La comparación entre la Fed y el BCE vuelve a poner de manifiesto las diferencias estructurales entre ambas economías. Estados Unidos cuenta con un mercado laboral más flexible, una política fiscal más activa y un mercado de capitales profundamente integrado, lo que facilita la transmisión de la política monetaria. La zona euro, por el contrario, sigue adoleciendo de rigideces estructurales, de una menor integración financiera y de una dependencia mayor del crédito bancario. Estas diferencias explican por qué, ante un mismo shock inflacionario, las respuestas y los efectos han sido distintos. Más allá de Washington y Fráncfort, otros bancos centrales también han tenido un papel relevante en 2025. El Banco de Inglaterra ha seguido luchando con una inflación especialmente persistente y una economía débil y con graves problemas estructurales , mientras que los bancos centrales de las economías emergentes, muchos de los cuales se adelantaron al ciclo de subidas, han comenzado a relajar sus políticas antes que las economías avanzadas.
Todo ello ha configurado un mapa monetario global más heterogéneo, en el que la coordinación internacional ha sido limitada.

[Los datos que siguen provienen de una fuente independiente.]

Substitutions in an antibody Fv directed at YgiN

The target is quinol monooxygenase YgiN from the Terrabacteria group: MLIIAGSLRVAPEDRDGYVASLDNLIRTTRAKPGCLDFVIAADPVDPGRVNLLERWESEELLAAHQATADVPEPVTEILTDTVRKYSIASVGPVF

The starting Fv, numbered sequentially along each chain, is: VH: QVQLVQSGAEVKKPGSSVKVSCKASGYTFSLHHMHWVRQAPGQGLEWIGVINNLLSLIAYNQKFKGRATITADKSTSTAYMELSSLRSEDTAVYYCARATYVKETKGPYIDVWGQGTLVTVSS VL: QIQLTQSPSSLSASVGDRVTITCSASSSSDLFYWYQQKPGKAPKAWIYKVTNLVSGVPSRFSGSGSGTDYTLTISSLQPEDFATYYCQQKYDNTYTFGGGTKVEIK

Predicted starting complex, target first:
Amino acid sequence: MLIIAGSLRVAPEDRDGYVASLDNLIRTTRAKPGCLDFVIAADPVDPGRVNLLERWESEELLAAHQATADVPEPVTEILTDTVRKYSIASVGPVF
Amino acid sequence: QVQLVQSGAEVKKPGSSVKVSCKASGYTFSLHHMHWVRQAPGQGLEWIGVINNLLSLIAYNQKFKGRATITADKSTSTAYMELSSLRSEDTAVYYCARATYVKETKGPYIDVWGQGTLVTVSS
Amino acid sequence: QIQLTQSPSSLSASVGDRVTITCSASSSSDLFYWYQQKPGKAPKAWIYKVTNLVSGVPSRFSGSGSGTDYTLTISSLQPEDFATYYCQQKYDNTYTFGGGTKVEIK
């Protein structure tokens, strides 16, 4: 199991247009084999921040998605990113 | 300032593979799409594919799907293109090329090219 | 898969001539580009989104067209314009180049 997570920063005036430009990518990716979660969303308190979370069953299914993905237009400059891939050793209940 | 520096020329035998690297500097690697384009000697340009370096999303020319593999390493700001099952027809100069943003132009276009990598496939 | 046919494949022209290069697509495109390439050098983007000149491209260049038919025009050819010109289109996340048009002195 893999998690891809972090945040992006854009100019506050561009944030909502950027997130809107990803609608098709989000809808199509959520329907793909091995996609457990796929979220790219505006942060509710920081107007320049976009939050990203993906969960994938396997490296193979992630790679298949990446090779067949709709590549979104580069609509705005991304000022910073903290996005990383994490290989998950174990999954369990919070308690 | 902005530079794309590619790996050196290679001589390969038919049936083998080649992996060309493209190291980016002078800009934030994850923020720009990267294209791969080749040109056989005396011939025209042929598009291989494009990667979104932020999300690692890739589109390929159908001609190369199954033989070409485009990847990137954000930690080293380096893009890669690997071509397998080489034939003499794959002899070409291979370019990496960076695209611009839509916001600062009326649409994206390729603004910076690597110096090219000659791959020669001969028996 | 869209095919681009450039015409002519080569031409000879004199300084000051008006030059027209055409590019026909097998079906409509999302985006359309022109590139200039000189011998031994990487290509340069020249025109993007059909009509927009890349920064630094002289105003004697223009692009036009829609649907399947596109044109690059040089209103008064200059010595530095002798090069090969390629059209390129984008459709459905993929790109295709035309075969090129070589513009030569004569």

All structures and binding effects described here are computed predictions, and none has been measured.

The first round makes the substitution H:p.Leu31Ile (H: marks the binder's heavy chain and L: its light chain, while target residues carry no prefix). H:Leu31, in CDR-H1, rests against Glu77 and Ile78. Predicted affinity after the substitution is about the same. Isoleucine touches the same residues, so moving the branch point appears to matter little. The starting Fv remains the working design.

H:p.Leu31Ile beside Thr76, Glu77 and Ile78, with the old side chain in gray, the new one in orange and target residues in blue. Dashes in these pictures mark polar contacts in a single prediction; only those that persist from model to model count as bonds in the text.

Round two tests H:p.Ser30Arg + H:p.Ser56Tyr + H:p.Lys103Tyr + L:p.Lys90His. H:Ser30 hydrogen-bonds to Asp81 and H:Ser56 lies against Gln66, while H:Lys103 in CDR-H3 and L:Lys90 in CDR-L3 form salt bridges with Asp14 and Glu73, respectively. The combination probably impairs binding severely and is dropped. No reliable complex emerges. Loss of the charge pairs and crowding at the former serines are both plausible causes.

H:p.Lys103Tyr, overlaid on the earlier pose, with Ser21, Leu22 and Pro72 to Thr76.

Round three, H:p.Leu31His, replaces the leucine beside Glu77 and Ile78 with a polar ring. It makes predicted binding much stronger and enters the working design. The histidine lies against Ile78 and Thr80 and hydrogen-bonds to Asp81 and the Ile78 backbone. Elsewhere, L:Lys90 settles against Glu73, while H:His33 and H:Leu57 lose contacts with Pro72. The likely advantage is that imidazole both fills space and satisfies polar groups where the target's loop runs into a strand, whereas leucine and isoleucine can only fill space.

El cierre de 2025 deja, por tanto, un escenario de transición. La gran batalla contra la inflación parece ganada, pero no sin costes. El crecimiento ha sido desigual, la deuda pública sigue en niveles elevados y los mercados financieros se han acostumbrado a convivir con tipos de interés estructuralmente más altos que en la década anterior. Este nuevo entorno obliga a replantear muchas de las certezas que dominaron la era del dinero barato.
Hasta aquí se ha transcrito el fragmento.